Birincisi, fırsatçılık ve aşırı vaatlere karşı dürüstlük. "Meksika ile sınıra duvar çekip parasını onlara ödeteceğim" veya "AB'den çıkınca herkes bizimle ticaret anlaşması yapmak için kuyruğa girecek" tipi sözlerin gerçek hayatta başarısızlığa uğramaktan başka şansı yok. Nitekim bunu yaşayarak gördük.
İkincisi, tek adama karşı ortak akıl. Bir "reality show" yıldızının etrafında marka oluşturmak veya kampanya yapmak çok kolay ve muhtemelen de eğlenceli. Ama "her şeyi ben bilirim" diyen bir süper kahramanın bugünün karmaşık sorunlarını çözmesinin imkânı yok. Bunun yerine, farklı toplum kesimlerini seferber edebilen ittifaklar kurabilmek gerekiyor.
Üçüncüsü, kabilecilik ve kutuplaştırmaya karşı kapsayıcılık. Siyasette bir köşeyi tutmak; dini, milli ve kültürel kutsalları acımasızca istismar ederek hassasiyetleri kaşımak ve karşı tarafı hain, aptal, satılmış gibi sıfatlarla şeytanlaştırmak çok kolay. Bunun ahlaki olmadığı açık. Zira toplumun bekâsı elbette siyasetçinin bekâsından farklı ve daha önemli. Ancak bu siyaset yaklaşımı yararlı da değil. Zira kıl payı kazanılan seçimlerin bir süre sonra terse dönmesi çok kolay (Trump kazandığı seçimde bile Clinton'dan 3 milyon az oy aldı, Brexit yüzde 52 - yüzde 48 ile geçti). Üstelik mevcut meseleler ancak herkesi seferber ederek çözülebilir. Yani "kamu âlem birdir bize' yaklaşımı, hem milletlerin "iyileşmesi" hem de başarılı bir idare için elzem.

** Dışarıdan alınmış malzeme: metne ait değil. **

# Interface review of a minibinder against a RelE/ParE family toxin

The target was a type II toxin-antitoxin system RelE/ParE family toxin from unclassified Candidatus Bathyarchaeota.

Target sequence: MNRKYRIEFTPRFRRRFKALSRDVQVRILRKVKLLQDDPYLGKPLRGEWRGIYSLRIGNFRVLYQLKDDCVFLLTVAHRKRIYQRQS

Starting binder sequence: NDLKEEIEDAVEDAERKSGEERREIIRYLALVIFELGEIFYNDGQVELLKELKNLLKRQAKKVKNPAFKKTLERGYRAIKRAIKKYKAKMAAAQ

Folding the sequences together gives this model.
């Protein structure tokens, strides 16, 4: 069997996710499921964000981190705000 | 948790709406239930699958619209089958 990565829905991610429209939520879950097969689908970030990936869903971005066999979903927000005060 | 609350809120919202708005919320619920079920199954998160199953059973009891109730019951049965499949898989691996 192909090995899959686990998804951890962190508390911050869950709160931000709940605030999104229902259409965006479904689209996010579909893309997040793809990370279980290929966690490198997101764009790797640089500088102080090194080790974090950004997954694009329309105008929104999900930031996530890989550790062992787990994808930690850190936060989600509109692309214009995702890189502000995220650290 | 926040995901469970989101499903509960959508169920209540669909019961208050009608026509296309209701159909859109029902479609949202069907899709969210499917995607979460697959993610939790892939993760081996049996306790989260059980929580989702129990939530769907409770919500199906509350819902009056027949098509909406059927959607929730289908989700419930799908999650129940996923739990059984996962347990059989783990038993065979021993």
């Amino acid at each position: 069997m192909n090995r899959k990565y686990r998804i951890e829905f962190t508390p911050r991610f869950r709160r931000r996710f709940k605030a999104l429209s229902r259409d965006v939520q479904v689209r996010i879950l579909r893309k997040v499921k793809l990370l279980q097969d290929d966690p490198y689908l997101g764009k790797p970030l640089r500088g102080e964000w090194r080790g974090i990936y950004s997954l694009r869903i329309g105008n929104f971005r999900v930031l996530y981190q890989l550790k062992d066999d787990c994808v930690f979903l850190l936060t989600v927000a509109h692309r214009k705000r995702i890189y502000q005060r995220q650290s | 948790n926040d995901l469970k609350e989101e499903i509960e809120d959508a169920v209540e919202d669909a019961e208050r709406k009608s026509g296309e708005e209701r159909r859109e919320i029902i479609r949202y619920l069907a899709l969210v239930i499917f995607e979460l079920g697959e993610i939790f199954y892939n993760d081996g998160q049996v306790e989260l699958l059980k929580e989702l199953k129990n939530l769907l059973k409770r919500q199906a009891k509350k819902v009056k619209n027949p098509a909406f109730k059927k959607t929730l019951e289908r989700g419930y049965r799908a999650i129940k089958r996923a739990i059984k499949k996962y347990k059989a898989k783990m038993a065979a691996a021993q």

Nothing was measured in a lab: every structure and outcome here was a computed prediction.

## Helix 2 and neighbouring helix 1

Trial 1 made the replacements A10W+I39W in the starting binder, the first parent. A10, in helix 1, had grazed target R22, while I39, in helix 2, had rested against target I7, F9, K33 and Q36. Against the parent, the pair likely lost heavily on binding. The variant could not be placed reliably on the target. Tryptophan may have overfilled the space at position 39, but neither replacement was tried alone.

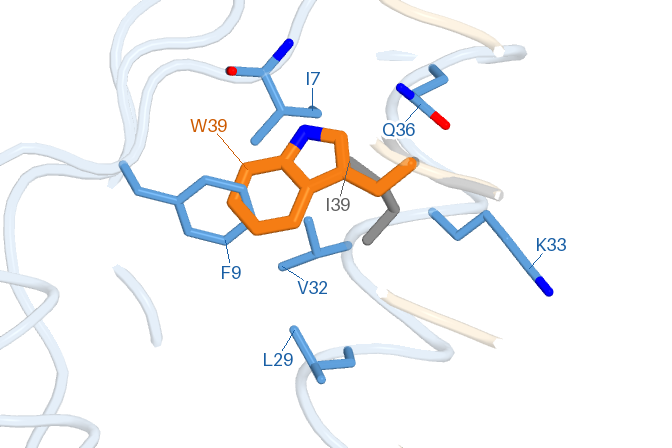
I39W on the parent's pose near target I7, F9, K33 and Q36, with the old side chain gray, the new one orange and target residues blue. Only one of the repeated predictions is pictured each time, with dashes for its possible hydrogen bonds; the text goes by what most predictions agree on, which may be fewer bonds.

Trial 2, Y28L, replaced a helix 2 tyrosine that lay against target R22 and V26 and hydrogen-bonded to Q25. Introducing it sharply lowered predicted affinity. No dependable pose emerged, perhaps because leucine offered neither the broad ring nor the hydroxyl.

Dördüncüsü yolsuzluk ve suistimale karşı şeffaflık ve hesap verebilirlik. Nasıl iki hidrojen atomunu bir oksijen atomuyla bağladığımızda su elde edersek, ilk üç maddedeki iş yapış türünü uyguladığımızda da yolsuzluk ve suistimalle karşılaşmamız adeta hayatın bir kanunu. İnsanlık tarihinin pek çok sayfası (hükümdara karşı parlamentoların ortaya çıkışı, kuvvetler ayrılığı) bunun panzehrinin güçlü kurumlar ve güçlü kurallara dayanan şeffaflık ve hesap verebilirlik olduğunu net şekilde gösteriyor.

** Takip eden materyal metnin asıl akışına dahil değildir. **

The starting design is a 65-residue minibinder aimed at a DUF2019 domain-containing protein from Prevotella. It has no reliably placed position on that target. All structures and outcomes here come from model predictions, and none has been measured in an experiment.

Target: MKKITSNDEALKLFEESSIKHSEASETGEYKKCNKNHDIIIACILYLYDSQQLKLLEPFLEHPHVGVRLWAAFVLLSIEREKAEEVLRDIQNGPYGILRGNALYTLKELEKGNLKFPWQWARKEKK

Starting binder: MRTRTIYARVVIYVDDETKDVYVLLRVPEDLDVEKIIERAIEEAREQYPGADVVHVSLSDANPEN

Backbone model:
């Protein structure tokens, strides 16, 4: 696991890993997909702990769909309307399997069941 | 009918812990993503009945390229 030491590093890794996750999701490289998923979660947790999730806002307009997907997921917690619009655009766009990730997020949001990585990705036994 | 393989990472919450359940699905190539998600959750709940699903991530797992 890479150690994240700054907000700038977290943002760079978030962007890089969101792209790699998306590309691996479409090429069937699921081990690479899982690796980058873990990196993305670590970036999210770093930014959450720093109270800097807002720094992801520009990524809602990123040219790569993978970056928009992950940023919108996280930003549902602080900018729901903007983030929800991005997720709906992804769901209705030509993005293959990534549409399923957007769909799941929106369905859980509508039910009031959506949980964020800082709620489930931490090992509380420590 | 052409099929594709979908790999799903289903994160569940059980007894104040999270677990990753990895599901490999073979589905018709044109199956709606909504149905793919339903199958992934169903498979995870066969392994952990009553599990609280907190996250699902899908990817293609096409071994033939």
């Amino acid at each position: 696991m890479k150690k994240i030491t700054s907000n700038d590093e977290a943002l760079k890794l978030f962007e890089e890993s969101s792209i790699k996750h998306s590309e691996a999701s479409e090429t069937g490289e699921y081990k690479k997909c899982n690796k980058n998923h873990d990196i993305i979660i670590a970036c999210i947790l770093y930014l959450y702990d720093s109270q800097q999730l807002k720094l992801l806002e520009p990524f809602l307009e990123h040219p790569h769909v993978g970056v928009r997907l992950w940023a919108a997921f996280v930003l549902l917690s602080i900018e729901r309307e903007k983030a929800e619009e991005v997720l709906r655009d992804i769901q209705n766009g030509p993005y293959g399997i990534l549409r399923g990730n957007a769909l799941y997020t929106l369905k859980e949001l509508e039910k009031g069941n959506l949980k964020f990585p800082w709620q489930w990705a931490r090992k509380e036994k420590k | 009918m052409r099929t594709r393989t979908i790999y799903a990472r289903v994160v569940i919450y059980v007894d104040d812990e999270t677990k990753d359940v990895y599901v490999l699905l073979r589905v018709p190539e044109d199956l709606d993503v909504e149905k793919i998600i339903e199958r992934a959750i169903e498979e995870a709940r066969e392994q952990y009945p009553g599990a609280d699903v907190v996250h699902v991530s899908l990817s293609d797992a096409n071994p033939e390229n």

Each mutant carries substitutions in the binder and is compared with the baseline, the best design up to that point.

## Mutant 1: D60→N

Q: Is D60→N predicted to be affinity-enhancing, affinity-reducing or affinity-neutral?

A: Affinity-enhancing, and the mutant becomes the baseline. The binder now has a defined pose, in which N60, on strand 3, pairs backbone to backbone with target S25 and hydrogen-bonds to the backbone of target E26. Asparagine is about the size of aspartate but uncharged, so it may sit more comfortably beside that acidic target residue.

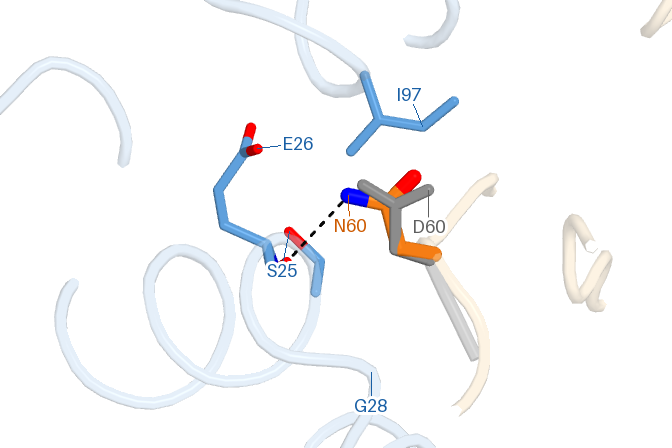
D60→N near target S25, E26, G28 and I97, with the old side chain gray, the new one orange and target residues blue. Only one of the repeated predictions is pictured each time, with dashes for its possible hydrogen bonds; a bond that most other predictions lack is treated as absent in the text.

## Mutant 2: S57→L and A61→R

Nihayet, ehliyetsizliğe karşı liyakat. Siyaset, toplum için problem çözmenin yeri. Günümüzün baş döndürücü değişimleri ve yepyeni meydan okumaları, yani "gerçek bekâ meseleleri', sembollere boğulmuş konuşmalarla hallolmayacak. Bunlarla baş edebilmenin yegâne yolu, milletlerin fırsat eşitliğine dayalı bir liyakatle yetenekli ve çalışkan insanların önünü açması ve onların katkılarından yararlanmaları.

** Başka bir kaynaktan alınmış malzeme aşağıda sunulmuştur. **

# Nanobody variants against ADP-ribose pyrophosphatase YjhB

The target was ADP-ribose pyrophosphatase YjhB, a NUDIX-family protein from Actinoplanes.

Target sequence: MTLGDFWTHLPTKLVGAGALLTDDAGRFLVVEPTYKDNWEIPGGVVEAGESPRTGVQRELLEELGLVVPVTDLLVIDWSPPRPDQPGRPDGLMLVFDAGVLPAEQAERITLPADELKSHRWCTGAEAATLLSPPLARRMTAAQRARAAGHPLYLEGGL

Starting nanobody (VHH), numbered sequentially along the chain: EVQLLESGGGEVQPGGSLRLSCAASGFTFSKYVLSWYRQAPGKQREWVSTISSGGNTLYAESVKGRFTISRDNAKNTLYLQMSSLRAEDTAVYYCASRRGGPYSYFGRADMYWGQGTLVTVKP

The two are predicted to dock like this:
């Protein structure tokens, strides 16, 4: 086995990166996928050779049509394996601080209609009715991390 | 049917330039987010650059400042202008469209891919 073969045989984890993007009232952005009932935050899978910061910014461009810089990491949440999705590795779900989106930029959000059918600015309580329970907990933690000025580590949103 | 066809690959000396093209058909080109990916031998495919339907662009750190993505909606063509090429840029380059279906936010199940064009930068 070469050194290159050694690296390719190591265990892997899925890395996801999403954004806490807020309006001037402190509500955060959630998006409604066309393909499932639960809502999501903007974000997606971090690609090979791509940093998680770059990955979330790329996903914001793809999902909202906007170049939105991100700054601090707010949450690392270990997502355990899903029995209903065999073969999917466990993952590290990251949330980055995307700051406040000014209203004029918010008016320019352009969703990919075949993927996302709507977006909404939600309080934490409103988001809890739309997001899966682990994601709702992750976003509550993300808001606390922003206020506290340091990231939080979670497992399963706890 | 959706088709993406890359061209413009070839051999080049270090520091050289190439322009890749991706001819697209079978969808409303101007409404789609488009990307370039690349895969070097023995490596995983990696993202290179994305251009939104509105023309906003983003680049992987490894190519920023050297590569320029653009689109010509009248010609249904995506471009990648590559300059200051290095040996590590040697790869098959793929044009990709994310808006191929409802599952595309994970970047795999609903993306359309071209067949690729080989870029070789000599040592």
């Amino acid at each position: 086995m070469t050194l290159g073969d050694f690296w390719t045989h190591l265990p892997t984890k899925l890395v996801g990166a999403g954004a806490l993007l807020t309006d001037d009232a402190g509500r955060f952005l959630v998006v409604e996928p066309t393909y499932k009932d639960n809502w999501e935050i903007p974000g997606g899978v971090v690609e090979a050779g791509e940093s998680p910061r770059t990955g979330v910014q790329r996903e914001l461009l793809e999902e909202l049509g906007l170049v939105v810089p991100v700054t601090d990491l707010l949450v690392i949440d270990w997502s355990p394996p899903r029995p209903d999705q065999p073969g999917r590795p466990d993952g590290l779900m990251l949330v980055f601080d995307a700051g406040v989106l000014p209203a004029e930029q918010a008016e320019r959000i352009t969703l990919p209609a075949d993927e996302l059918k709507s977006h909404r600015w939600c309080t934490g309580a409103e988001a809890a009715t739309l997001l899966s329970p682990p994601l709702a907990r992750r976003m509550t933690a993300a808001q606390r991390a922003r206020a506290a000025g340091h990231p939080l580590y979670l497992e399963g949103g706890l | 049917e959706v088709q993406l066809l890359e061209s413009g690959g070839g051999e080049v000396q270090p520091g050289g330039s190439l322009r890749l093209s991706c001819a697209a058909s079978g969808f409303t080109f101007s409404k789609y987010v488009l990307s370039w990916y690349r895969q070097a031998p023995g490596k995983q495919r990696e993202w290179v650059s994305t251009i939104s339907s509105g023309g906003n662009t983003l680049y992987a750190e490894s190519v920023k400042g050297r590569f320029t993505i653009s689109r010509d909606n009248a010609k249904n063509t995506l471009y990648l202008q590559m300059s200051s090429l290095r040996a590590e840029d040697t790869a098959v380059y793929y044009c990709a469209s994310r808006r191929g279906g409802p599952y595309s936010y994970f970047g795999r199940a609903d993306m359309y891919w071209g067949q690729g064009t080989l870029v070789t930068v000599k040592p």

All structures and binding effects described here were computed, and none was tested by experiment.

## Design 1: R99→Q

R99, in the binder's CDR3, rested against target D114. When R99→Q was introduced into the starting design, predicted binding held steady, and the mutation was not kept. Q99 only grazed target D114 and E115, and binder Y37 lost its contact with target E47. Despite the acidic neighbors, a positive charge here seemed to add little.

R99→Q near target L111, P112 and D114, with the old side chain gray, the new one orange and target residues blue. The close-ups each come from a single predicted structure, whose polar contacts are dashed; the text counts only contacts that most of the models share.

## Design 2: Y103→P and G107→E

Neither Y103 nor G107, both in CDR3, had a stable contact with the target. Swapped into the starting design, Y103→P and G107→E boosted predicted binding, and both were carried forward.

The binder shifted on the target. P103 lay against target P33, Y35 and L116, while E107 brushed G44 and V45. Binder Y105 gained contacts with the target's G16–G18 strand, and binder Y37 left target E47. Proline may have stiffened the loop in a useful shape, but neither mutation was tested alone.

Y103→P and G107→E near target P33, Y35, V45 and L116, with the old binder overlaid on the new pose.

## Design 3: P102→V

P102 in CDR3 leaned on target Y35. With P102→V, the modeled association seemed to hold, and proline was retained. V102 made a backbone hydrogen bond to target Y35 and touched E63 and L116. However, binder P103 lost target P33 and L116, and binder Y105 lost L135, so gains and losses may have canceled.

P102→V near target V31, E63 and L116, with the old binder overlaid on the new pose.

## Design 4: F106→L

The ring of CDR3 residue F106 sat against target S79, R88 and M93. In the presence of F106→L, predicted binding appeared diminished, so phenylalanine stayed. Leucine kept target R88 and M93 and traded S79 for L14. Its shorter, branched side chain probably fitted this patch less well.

Yeni siyaset sadece bir ambalaj faaliyetinden ibaret olmamalı. Nitekim, meseleye böyle yaklaşanların yapaylığını, propagandalarının ana hedefi olan Z kuşağının hissettiği de aşikâr.
Öte yandan, eski siyaset de sadece yaşla veya siyasette geçirilen süreyle alakalı bir konu değil (hele de yaş almış insanlara karşı acımasız bir ötekileştirmenin uygulandığı Covid-19 günlerinde bunu bilhassa belirtmek isterim). Uzun siyasi tecrübesi olup da yeni siyasetin önünü açan kişiler de var, genç ve siyasete yeni girmiş olmasına rağmen eski tarz siyaset yapanlar da.
Maharet hem üslup hem içerik anlamında yeni siyaseti net bir çerçeveye oturtmakta ve toplumun ihtiyaç ve taleplerini çözmekte. Yeni Kamusallık yazısının sonunda da belirtmiştim: "Einstein'in meşhur sözündeki gibi, problemleri onlara sebep olan yaklaşımlarla çözemeyiz. Baş döndürücü değişimleri (dijital dönüşüm, küreselleşme) ve yepyeni meydan okumaları (iklim krizi, negatif faiz, salgın) ancak yeni bir perspektifle, yeni kavramlarla ve yeni bir siyasetle aşabiliriz."
Mars'a gitmek gerçekten ilginç bir fikir. Ancak bir süre daha dünyamızda yaşamaya devam edeceğiz! Bize düşen, yeni siyaseti doğru kurgulamayı başarmak ve buradaki hayat tecrübemizi iyileştirmek.